**EXERCISE DETAILS:** From the records below, copy every line that contains the word "only".

**DATA PROVIDED:**
********
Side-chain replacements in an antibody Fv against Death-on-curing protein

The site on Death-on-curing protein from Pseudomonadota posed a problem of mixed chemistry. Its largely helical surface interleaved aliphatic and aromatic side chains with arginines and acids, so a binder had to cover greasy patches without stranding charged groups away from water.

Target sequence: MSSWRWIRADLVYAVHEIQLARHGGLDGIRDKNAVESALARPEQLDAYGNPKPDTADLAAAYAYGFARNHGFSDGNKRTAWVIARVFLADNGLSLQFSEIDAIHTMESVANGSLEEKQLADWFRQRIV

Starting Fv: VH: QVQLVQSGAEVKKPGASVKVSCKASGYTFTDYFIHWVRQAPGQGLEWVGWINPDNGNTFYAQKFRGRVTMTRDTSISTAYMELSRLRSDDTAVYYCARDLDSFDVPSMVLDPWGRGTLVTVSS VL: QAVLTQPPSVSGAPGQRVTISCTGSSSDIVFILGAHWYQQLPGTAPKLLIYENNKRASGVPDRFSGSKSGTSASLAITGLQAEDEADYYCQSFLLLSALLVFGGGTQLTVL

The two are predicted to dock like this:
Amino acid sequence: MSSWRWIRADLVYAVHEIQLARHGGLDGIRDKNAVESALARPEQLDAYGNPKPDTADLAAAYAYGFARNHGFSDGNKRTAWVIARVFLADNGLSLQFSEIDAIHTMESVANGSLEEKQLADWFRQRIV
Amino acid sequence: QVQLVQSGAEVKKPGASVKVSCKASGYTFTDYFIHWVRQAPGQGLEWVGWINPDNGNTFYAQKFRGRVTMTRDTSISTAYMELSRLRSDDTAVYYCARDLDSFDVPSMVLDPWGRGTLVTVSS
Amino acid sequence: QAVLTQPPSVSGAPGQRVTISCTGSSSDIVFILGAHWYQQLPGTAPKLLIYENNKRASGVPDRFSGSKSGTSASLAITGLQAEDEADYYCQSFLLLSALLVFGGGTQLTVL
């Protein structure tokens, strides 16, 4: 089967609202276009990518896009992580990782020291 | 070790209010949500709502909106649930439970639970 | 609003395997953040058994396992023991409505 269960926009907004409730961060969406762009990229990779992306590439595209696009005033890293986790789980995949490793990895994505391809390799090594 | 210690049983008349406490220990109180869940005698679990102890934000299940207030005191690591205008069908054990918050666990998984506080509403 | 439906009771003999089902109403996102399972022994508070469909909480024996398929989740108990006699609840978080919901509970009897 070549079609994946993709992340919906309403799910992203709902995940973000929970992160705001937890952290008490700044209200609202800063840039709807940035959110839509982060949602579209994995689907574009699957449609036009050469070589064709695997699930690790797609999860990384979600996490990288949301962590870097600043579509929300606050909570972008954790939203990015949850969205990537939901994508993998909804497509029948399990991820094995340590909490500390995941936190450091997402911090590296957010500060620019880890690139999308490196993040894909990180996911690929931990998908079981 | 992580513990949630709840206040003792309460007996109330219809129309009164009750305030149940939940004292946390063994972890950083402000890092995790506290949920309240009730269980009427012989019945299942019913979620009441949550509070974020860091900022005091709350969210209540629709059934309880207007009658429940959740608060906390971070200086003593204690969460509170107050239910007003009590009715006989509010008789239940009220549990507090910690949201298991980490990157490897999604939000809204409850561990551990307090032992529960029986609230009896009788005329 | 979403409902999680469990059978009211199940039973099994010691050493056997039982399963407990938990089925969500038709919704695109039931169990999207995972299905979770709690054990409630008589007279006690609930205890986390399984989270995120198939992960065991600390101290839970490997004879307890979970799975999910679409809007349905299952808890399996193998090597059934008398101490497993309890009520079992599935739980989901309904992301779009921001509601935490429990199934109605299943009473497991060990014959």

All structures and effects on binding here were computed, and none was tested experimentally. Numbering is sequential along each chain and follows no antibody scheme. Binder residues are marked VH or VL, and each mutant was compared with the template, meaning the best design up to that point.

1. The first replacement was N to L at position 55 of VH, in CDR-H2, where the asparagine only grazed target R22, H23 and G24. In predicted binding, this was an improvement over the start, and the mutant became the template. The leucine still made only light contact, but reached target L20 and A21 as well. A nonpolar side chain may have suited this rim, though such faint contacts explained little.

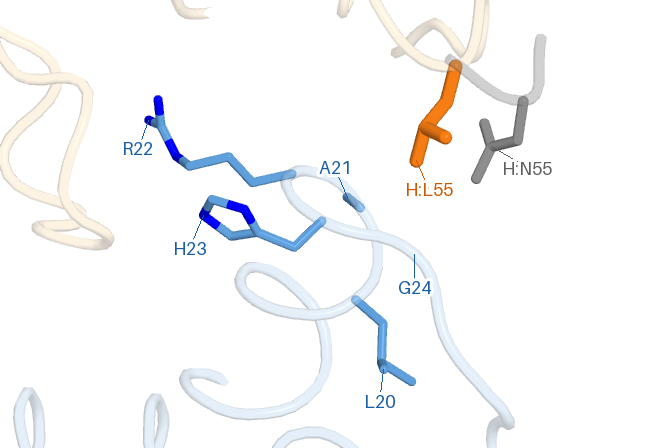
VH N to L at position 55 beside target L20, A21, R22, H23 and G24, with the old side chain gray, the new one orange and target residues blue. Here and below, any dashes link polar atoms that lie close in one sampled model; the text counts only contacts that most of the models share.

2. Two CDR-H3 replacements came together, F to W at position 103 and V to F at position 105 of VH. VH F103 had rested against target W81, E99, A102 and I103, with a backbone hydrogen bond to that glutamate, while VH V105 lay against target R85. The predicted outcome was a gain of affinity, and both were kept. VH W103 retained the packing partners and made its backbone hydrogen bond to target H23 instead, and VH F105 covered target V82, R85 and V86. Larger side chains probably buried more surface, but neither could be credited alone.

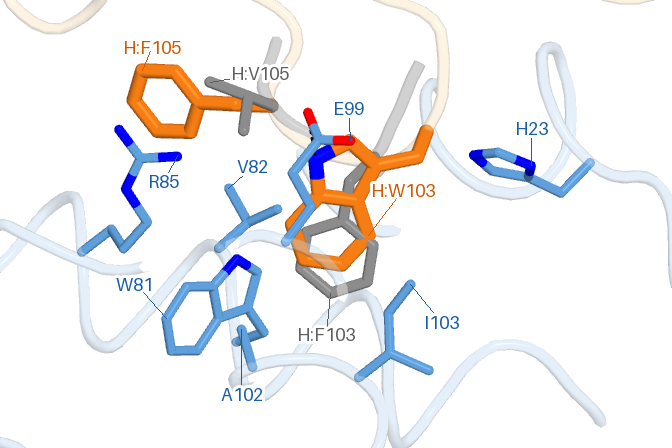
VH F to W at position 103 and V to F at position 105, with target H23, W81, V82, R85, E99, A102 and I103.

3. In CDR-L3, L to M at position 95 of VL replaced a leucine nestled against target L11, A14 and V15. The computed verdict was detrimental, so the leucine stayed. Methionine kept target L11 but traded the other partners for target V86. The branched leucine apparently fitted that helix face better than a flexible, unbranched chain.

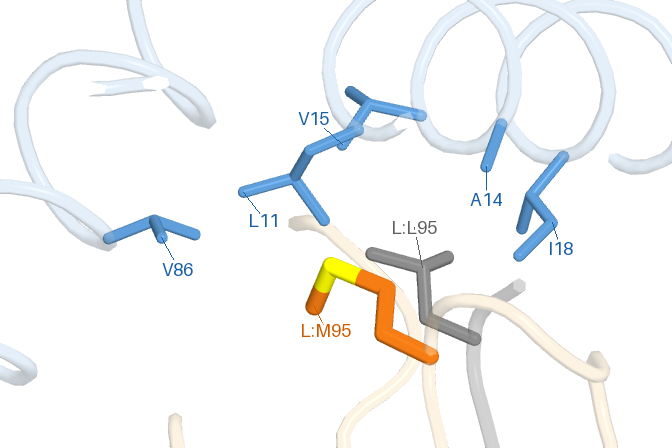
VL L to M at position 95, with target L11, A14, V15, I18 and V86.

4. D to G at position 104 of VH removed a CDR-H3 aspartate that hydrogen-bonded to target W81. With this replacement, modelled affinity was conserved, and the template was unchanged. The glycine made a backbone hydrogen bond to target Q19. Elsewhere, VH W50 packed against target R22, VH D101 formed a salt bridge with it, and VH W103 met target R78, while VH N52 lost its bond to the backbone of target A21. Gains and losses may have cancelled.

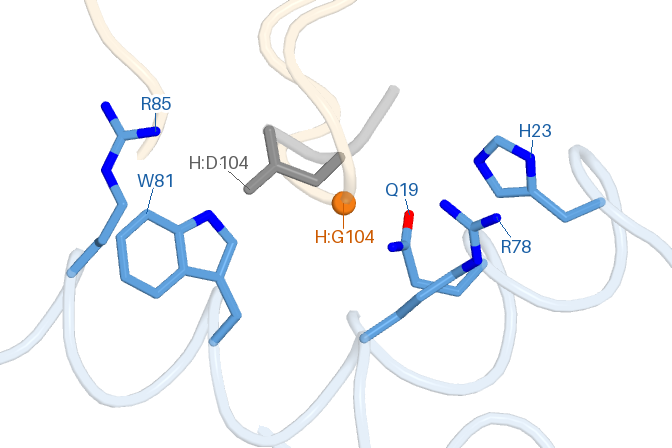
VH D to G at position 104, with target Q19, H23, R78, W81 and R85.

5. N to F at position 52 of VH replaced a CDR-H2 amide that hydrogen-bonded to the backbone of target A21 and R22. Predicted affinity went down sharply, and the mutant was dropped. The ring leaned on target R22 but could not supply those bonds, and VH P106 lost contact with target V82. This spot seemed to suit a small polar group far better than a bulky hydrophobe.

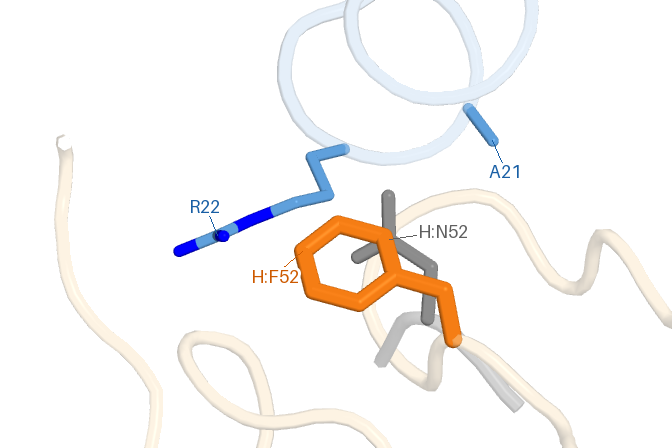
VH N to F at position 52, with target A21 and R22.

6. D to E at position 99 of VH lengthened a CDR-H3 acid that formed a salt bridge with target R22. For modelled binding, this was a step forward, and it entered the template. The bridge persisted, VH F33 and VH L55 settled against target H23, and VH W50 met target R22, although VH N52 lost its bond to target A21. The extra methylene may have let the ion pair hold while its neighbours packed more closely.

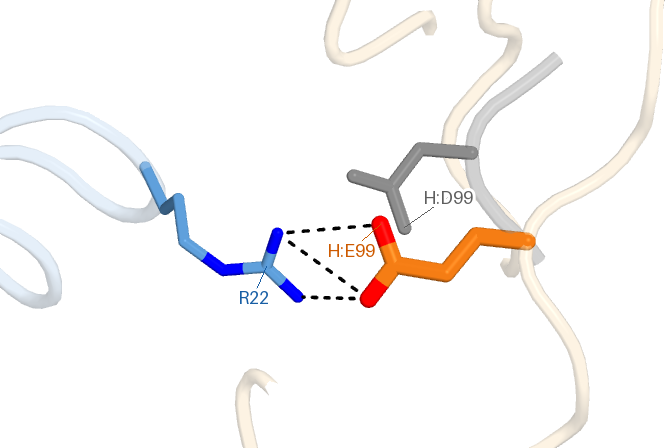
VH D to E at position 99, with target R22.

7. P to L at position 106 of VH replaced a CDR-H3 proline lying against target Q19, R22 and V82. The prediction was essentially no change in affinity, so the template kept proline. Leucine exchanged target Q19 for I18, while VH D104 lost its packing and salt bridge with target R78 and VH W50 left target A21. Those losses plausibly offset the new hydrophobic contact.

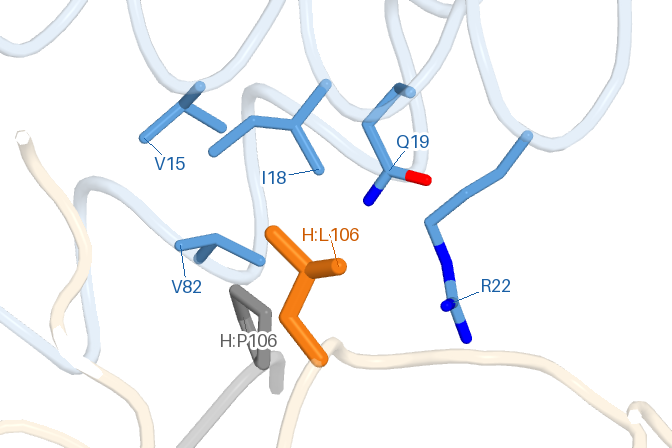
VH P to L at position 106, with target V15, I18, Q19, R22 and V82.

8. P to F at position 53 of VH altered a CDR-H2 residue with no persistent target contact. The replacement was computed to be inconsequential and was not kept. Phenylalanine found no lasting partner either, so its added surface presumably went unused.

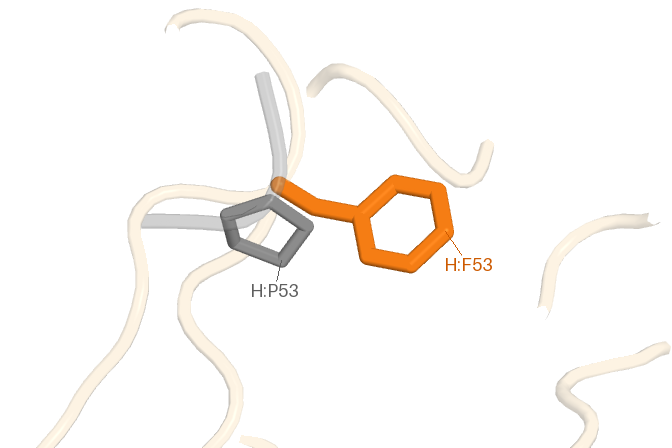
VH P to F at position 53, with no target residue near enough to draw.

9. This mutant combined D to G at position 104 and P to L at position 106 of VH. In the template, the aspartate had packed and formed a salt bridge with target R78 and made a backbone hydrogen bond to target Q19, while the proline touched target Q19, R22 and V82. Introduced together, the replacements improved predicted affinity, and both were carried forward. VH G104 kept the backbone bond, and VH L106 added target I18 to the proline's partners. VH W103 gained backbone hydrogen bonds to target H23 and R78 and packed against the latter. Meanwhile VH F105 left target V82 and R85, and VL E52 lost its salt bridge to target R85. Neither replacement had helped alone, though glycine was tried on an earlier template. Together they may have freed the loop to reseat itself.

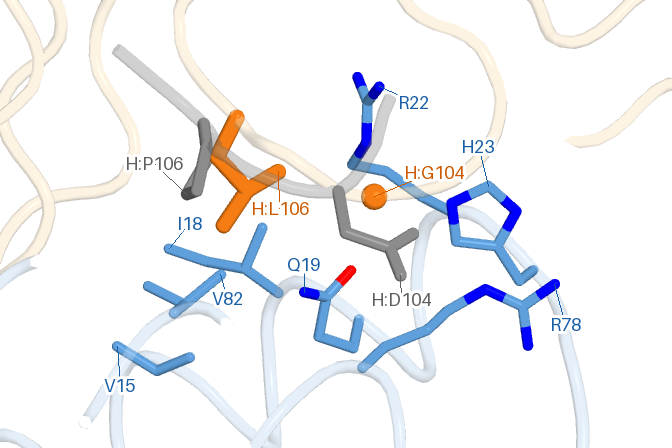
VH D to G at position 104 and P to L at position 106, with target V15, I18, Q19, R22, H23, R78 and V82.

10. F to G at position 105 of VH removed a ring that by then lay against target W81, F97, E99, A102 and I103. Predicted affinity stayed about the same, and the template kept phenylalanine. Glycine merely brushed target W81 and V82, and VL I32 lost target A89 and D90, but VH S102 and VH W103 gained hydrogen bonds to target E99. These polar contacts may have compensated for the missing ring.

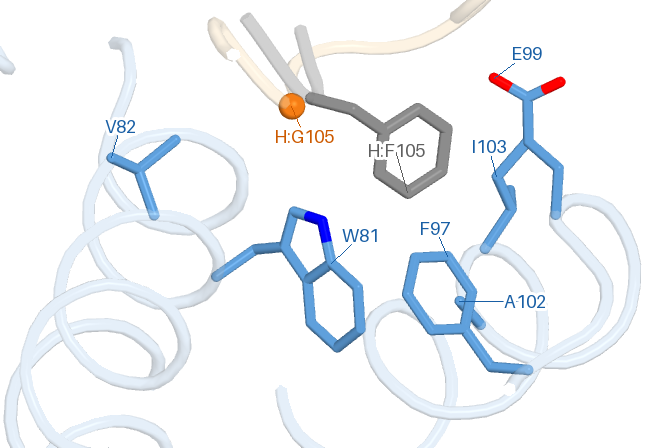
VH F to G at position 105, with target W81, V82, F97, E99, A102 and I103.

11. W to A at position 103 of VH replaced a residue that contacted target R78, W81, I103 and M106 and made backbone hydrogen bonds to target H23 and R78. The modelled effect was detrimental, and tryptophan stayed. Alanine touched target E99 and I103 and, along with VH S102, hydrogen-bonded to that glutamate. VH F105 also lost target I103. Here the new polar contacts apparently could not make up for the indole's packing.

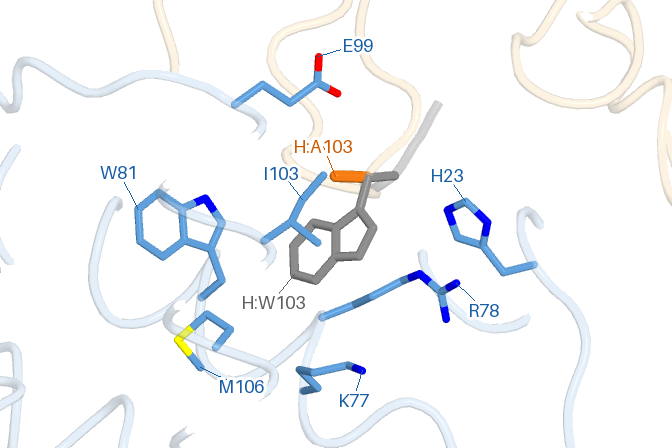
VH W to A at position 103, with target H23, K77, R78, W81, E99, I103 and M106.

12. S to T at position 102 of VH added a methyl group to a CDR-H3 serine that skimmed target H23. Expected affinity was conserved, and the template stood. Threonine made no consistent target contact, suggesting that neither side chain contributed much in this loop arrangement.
********
**COMPLETED TASK:**
1. The first replacement was N to L at position 55 of VH, in CDR-H2, where the asparagine only grazed target R22, H23 and G24. In predicted binding, this was an improvement over the start, and the mutant became the template. The leucine still made only light contact, but reached target L20 and A21 as well. A nonpolar side chain may have suited this rim, though such faint contacts explained little.
VH N to L at position 55 beside target L20, A21, R22, H23 and G24, with the old side chain gray, the new one orange and target residues blue. Here and below, any dashes link polar atoms that lie close in one sampled model; the text counts only contacts that most of the models share.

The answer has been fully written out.